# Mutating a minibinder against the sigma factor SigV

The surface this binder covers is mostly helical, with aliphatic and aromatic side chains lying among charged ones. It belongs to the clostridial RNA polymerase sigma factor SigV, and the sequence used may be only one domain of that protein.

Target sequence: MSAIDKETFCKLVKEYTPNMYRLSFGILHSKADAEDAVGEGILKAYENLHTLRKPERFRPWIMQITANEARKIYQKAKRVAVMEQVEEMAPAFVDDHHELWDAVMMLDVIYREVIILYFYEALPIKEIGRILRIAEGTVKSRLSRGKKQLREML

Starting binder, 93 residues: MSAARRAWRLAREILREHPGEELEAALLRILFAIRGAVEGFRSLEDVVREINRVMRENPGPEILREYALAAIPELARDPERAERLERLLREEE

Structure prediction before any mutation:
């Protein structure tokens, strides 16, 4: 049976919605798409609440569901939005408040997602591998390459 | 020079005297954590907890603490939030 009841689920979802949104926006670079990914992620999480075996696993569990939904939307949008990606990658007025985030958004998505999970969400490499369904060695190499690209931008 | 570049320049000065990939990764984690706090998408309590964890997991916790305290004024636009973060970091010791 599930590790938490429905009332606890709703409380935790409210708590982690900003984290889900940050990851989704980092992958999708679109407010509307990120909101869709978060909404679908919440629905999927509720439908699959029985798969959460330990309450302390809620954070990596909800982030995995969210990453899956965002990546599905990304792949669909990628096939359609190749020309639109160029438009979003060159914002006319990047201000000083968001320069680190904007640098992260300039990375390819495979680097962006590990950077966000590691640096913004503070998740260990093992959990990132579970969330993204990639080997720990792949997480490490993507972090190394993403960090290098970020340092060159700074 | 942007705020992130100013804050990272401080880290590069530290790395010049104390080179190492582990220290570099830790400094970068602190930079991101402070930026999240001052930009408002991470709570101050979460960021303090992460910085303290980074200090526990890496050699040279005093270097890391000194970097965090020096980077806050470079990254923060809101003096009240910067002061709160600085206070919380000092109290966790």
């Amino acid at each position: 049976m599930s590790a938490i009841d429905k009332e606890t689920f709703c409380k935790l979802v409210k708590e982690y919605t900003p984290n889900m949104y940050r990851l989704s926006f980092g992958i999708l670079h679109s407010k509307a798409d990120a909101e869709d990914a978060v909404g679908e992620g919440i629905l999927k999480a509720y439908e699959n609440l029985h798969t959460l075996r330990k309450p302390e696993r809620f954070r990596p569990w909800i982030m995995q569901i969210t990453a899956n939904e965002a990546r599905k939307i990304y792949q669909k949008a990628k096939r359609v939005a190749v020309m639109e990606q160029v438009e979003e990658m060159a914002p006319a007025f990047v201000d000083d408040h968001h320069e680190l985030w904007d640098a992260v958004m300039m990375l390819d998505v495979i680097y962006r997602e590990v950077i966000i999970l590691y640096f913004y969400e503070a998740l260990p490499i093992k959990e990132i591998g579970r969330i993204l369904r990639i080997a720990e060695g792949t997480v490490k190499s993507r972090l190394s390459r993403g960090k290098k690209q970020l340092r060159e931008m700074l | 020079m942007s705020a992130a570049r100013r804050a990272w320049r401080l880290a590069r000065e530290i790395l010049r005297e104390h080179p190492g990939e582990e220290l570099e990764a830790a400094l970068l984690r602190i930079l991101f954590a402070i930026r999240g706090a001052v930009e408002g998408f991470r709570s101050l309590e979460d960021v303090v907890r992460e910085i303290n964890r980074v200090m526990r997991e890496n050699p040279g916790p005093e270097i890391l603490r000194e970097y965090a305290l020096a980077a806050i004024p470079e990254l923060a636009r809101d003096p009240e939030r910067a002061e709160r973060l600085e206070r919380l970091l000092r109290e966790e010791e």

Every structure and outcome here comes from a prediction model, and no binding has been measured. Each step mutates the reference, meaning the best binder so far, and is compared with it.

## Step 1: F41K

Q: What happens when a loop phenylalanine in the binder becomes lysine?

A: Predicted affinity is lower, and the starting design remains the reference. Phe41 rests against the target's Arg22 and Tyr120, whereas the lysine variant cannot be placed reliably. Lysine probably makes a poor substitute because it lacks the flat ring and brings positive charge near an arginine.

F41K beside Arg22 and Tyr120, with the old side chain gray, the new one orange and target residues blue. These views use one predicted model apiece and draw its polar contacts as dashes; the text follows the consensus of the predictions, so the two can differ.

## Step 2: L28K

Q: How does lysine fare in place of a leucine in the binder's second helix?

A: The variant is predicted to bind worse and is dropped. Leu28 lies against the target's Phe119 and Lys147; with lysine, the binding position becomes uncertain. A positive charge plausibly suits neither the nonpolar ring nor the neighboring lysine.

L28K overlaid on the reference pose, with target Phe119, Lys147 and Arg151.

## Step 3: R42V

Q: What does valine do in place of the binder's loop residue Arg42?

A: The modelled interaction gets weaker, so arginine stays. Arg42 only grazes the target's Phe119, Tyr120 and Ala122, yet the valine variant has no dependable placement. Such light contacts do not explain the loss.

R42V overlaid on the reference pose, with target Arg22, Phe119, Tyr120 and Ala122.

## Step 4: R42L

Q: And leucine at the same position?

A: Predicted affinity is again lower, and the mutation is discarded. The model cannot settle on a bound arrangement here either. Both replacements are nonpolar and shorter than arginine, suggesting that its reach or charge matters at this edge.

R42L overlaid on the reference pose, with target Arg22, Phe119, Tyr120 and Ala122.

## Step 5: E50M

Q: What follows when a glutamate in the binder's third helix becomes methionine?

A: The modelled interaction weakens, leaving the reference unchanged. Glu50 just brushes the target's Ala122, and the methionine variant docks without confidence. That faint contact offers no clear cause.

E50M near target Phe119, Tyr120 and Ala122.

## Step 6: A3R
● ● ● ● ● ● ●
> [Your objective] All of the material above should be printed again exactly as it is.

> [Exercise result]
# Mutating a minibinder against the sigma factor SigV

The surface this binder covers is mostly helical, with aliphatic and aromatic side chains lying among charged ones. It belongs to the clostridial RNA polymerase sigma factor SigV, and the sequence used may be only one domain of that protein.

Target sequence: MSAIDKETFCKLVKEYTPNMYRLSFGILHSKADAEDAVGEGILKAYENLHTLRKPERFRPWIMQITANEARKIYQKAKRVAVMEQVEEMAPAFVDDHHELWDAVMMLDVIYREVIILYFYEALPIKEIGRILRIAEGTVKSRLSRGKKQLREML

Starting binder, 93 residues: MSAARRAWRLAREILREHPGEELEAALLRILFAIRGAVEGFRSLEDVVREINRVMRENPGPEILREYALAAIPELARDPERAERLERLLREEE

Structure prediction before any mutation:
């Protein structure tokens, strides 16, 4: 049976919605798409609440569901939005408040997602591998390459 | 020079005297954590907890603490939030 009841689920979802949104926006670079990914992620999480075996696993569990939904939307949008990606990658007025985030958004998505999970969400490499369904060695190499690209931008 | 570049320049000065990939990764984690706090998408309590964890997991916790305290004024636009973060970091010791 599930590790938490429905009332606890709703409380935790409210708590982690900003984290889900940050990851989704980092992958999708679109407010509307990120909101869709978060909404679908919440629905999927509720439908699959029985798969959460330990309450302390809620954070990596909800982030995995969210990453899956965002990546599905990304792949669909990628096939359609190749020309639109160029438009979003060159914002006319990047201000000083968001320069680190904007640098992260300039990375390819495979680097962006590990950077966000590691640096913004503070998740260990093992959990990132579970969330993204990639080997720990792949997480490490993507972090190394993403960090290098970020340092060159700074 | 942007705020992130100013804050990272401080880290590069530290790395010049104390080179190492582990220290570099830790400094970068602190930079991101402070930026999240001052930009408002991470709570101050979460960021303090992460910085303290980074200090526990890496050699040279005093270097890391000194970097965090020096980077806050470079990254923060809101003096009240910067002061709160600085206070919380000092109290966790």
């Amino acid at each position: 049976m599930s590790a938490i009841d429905k009332e606890t689920f709703c409380k935790l979802v409210k708590e982690y919605t900003p984290n889900m949104y940050r990851l989704s926006f980092g992958i999708l670079h679109s407010k509307a798409d990120a909101e869709d990914a978060v909404g679908e992620g919440i629905l999927k999480a509720y439908e699959n609440l029985h798969t959460l075996r330990k309450p302390e696993r809620f954070r990596p569990w909800i982030m995995q569901i969210t990453a899956n939904e965002a990546r599905k939307i990304y792949q669909k949008a990628k096939r359609v939005a190749v020309m639109e990606q160029v438009e979003e990658m060159a914002p006319a007025f990047v201000d000083d408040h968001h320069e680190l985030w904007d640098a992260v958004m300039m990375l390819d998505v495979i680097y962006r997602e590990v950077i966000i999970l590691y640096f913004y969400e503070a998740l260990p490499i093992k959990e990132i591998g579970r969330i993204l369904r990639i080997a720990e060695g792949t997480v490490k190499s993507r972090l190394s390459r993403g960090k290098k690209q970020l340092r060159e931008m700074l | 020079m942007s705020a992130a570049r100013r804050a990272w320049r401080l880290a590069r000065e530290i790395l010049r005297e104390h080179p190492g990939e582990e220290l570099e990764a830790a400094l970068l984690r602190i930079l991101f954590a402070i930026r999240g706090a001052v930009e408002g998408f991470r709570s101050l309590e979460d960021v303090v907890r992460e910085i303290n964890r980074v200090m526990r997991e890496n050699p040279g916790p005093e270097i890391l603490r000194e970097y965090a305290l020096a980077a806050i004024p470079e990254l923060a636009r809101d003096p009240e939030r910067a002061e709160r973060l600085e206070r919380l970091l000092r109290e966790e010791e």

Every structure and outcome here comes from a prediction model, and no binding has been measured. Each step mutates the reference, meaning the best binder so far, and is compared with it.

## Step 1: F41K

Q: What happens when a loop phenylalanine in the binder becomes lysine?

A: Predicted affinity is lower, and the starting design remains the reference. Phe41 rests against the target's Arg22 and Tyr120, whereas the lysine variant cannot be placed reliably. Lysine probably makes a poor substitute because it lacks the flat ring and brings positive charge near an arginine.

F41K beside Arg22 and Tyr120, with the old side chain gray, the new one orange and target residues blue. These views use one predicted model apiece and draw its polar contacts as dashes; the text follows the consensus of the predictions, so the two can differ.

## Step 2: L28K

Q: How does lysine fare in place of a leucine in the binder's second helix?

A: The variant is predicted to bind worse and is dropped. Leu28 lies against the target's Phe119 and Lys147; with lysine, the binding position becomes uncertain. A positive charge plausibly suits neither the nonpolar ring nor the neighboring lysine.

L28K overlaid on the reference pose, with target Phe119, Lys147 and Arg151.

## Step 3: R42V

Q: What does valine do in place of the binder's loop residue Arg42?

A: The modelled interaction gets weaker, so arginine stays. Arg42 only grazes the target's Phe119, Tyr120 and Ala122, yet the valine variant has no dependable placement. Such light contacts do not explain the loss.

R42V overlaid on the reference pose, with target Arg22, Phe119, Tyr120 and Ala122.

## Step 4: R42L

Q: And leucine at the same position?

A: Predicted affinity is again lower, and the mutation is discarded. The model cannot settle on a bound arrangement here either. Both replacements are nonpolar and shorter than arginine, suggesting that its reach or charge matters at this edge.

R42L overlaid on the reference pose, with target Arg22, Phe119, Tyr120 and Ala122.

## Step 5: E50M

Q: What follows when a glutamate in the binder's third helix becomes methionine?

A: The modelled interaction weakens, leaving the reference unchanged. Glu50 just brushes the target's Ala122, and the methionine variant docks without confidence. That faint contact offers no clear cause.

E50M near target Phe119, Tyr120 and Ala122.

## Step 6: A3R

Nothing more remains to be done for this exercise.